--- EXERCISE ---
From the line containing "F67E, with the" down to the line containing "How does the binder respond to E8Y and N85F?" in the records below, reproduce every line exactly, ends included, and omit all others.

======== GIVEN DATA ========

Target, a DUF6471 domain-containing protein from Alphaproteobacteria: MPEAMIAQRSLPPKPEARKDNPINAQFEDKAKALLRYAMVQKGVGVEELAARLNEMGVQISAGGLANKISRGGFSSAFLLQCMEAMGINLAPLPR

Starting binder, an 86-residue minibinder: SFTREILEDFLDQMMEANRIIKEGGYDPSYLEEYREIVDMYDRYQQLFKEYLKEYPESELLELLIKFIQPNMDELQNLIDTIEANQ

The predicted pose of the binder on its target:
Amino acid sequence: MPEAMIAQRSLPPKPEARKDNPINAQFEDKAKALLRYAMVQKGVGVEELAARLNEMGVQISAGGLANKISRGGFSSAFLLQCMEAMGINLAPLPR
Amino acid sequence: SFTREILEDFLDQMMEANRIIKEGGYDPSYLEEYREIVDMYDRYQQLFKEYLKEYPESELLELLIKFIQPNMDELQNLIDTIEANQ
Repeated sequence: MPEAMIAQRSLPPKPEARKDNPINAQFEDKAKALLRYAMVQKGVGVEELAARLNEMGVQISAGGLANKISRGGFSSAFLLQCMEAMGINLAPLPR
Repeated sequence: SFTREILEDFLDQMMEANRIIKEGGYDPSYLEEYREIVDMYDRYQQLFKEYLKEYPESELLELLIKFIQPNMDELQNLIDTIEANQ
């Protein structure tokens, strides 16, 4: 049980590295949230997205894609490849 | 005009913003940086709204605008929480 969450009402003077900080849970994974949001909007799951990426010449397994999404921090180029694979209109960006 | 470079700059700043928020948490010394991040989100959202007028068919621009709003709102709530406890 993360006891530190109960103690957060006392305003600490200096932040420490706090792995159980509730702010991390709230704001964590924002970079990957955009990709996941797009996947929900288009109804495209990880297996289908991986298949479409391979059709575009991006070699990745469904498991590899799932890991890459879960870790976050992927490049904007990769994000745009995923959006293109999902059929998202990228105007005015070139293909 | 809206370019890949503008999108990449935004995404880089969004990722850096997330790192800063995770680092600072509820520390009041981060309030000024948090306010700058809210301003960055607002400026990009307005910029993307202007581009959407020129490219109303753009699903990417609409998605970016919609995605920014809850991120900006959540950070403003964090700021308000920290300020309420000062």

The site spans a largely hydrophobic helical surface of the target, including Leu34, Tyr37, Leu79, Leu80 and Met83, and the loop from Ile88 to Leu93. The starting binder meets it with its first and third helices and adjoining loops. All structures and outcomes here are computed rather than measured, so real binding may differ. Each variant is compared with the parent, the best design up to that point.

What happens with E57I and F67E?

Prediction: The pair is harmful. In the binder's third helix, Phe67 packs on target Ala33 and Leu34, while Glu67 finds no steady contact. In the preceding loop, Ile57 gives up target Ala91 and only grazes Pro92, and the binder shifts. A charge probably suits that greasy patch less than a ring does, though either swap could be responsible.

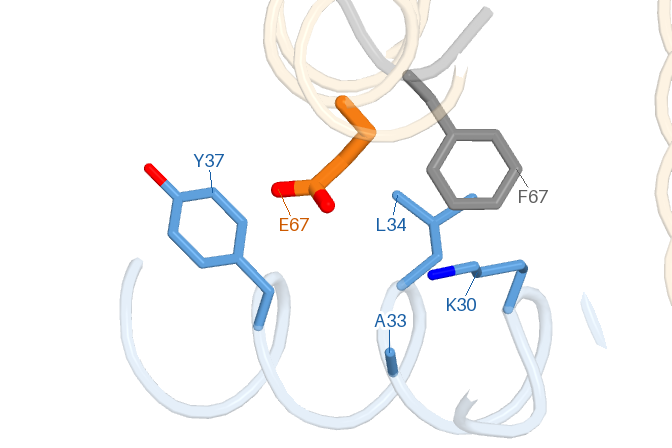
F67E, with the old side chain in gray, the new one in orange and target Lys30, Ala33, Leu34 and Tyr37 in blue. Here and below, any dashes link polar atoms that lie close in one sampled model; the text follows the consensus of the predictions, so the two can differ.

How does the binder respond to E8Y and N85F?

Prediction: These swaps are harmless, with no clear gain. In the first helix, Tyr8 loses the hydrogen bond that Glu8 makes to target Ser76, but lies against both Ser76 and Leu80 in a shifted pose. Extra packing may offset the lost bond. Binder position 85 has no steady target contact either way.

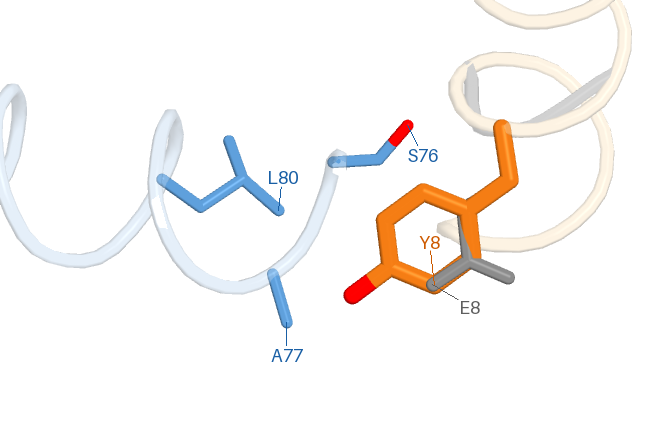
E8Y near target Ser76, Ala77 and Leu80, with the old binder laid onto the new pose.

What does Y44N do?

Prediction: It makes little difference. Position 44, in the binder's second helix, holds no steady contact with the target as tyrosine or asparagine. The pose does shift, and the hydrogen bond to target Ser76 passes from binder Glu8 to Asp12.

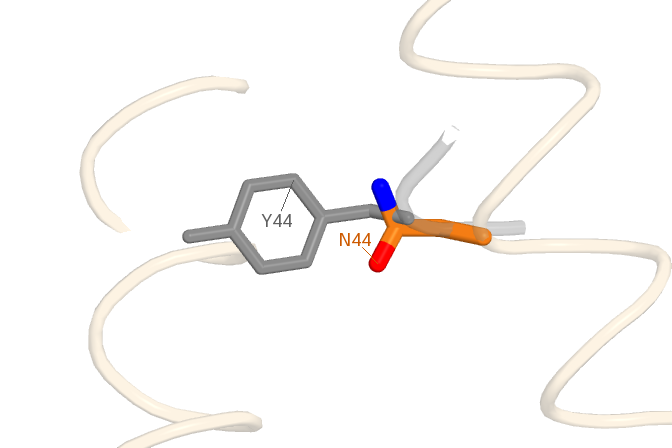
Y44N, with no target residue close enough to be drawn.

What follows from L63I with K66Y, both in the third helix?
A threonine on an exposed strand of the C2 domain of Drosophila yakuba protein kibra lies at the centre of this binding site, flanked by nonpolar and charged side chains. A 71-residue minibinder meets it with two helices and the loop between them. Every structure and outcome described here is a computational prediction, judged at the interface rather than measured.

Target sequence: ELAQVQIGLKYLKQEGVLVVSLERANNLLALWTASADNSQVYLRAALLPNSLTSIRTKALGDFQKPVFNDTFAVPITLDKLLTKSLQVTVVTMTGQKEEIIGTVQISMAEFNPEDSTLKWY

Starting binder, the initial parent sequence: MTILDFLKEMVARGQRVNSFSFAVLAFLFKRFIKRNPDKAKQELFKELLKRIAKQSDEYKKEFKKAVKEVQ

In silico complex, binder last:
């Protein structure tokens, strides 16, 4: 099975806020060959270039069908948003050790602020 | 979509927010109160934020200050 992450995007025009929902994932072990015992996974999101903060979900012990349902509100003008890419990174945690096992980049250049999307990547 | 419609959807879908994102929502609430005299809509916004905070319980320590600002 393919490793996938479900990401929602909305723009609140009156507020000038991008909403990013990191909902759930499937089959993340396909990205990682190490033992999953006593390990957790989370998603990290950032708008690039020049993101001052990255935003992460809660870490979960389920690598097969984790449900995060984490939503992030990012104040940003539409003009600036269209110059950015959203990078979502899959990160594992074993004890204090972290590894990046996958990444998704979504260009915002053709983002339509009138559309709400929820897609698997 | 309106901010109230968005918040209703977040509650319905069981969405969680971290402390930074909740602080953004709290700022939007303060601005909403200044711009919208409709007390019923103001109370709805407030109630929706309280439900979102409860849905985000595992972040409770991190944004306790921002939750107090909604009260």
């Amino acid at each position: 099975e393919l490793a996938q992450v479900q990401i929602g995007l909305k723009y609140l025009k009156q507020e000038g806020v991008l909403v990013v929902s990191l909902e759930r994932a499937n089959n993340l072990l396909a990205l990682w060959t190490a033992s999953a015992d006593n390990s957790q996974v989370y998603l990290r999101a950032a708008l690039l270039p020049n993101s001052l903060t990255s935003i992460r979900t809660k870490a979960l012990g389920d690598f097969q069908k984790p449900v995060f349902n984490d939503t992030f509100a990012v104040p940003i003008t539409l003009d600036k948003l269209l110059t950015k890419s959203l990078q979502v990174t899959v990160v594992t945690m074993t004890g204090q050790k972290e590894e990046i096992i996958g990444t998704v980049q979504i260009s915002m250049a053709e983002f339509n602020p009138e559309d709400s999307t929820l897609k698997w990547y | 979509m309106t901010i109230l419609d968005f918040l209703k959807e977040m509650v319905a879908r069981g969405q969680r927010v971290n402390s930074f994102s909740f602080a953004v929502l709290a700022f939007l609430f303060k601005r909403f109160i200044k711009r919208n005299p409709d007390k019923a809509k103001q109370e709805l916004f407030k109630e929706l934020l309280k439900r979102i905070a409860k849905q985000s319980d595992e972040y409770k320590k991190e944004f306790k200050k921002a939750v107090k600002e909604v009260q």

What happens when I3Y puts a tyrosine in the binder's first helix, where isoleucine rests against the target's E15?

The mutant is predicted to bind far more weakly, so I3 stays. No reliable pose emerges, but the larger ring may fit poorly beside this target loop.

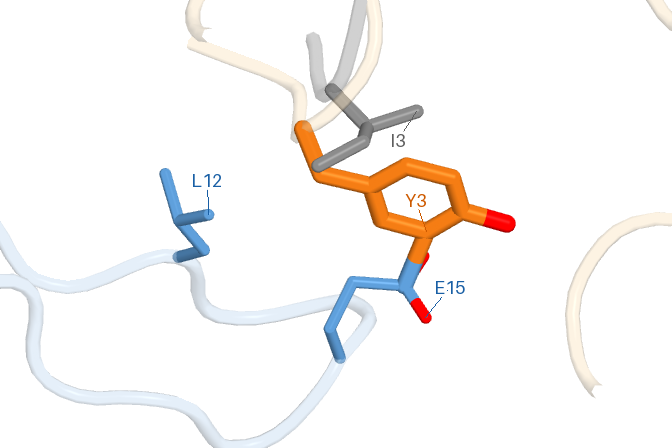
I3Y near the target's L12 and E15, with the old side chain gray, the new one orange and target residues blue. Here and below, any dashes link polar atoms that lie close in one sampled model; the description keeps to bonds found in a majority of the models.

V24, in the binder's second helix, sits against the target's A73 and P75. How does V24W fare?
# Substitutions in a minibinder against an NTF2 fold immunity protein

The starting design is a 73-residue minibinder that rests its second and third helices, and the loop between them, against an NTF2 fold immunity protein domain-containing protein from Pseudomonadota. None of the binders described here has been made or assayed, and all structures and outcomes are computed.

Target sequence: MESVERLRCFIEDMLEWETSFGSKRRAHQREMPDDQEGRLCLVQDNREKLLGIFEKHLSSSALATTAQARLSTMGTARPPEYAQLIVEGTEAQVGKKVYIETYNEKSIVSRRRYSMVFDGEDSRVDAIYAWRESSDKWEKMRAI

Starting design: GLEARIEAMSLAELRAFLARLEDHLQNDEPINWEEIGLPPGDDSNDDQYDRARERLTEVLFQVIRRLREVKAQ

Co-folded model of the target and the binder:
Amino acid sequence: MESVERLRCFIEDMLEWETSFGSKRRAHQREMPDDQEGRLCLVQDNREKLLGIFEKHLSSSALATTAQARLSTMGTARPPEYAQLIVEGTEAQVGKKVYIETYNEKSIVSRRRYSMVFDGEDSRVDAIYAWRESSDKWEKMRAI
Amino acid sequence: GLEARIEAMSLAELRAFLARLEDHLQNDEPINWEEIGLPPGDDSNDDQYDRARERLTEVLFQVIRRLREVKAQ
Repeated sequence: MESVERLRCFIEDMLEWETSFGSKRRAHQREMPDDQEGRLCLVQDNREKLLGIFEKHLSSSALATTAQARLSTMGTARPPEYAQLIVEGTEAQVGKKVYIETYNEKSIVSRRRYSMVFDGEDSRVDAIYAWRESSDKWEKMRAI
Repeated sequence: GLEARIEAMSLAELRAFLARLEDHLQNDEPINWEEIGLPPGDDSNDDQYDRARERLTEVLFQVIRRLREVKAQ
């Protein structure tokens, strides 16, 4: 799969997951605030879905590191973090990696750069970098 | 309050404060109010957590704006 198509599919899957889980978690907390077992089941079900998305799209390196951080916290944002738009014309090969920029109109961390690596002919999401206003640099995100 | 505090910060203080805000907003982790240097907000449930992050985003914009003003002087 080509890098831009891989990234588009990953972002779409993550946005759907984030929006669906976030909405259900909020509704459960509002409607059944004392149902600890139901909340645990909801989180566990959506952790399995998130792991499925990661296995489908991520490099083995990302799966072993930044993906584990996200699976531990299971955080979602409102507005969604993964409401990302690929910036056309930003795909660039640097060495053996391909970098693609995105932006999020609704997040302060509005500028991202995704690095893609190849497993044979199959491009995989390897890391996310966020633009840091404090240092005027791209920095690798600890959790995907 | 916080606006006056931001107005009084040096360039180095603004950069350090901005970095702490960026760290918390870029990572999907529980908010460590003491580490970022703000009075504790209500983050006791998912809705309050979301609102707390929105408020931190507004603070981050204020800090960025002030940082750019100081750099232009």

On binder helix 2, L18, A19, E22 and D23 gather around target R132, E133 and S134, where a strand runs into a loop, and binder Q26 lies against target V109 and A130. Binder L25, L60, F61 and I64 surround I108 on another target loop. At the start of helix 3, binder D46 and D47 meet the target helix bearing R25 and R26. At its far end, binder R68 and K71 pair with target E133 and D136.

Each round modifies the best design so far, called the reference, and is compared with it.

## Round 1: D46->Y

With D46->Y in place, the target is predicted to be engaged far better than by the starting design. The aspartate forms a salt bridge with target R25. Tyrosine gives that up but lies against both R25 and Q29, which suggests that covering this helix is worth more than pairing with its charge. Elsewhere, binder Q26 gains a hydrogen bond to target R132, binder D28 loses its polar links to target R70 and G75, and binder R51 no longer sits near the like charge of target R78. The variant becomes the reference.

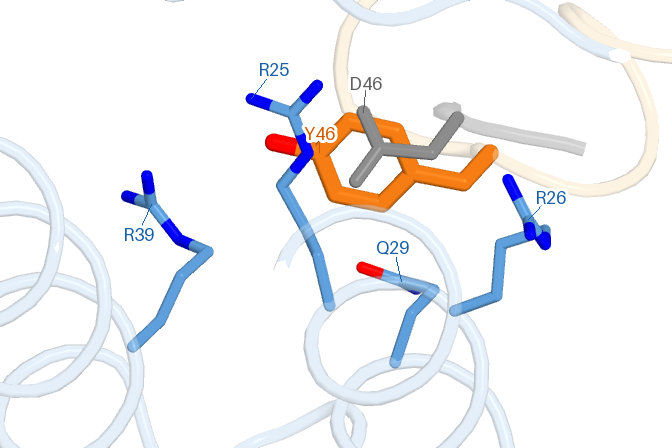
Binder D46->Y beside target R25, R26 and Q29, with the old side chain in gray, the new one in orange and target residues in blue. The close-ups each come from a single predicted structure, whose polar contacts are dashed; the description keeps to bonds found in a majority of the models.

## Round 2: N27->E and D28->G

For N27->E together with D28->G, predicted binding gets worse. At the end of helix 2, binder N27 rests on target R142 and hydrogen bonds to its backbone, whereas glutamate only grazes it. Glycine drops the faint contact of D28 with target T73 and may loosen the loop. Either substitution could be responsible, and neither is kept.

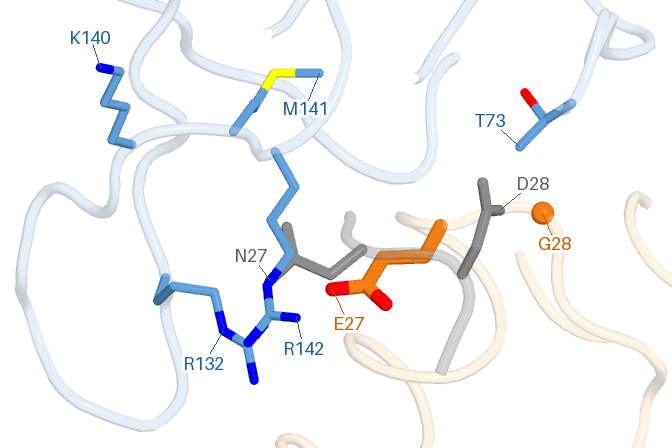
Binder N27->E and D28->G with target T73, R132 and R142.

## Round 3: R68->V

========

--- SOLVED EXERCISE ---
F67E, with the old side chain in gray, the new one in orange and target Lys30, Ala33, Leu34 and Tyr37 in blue. Here and below, any dashes link polar atoms that lie close in one sampled model; the text follows the consensus of the predictions, so the two can differ.

How does the binder respond to E8Y and N85F?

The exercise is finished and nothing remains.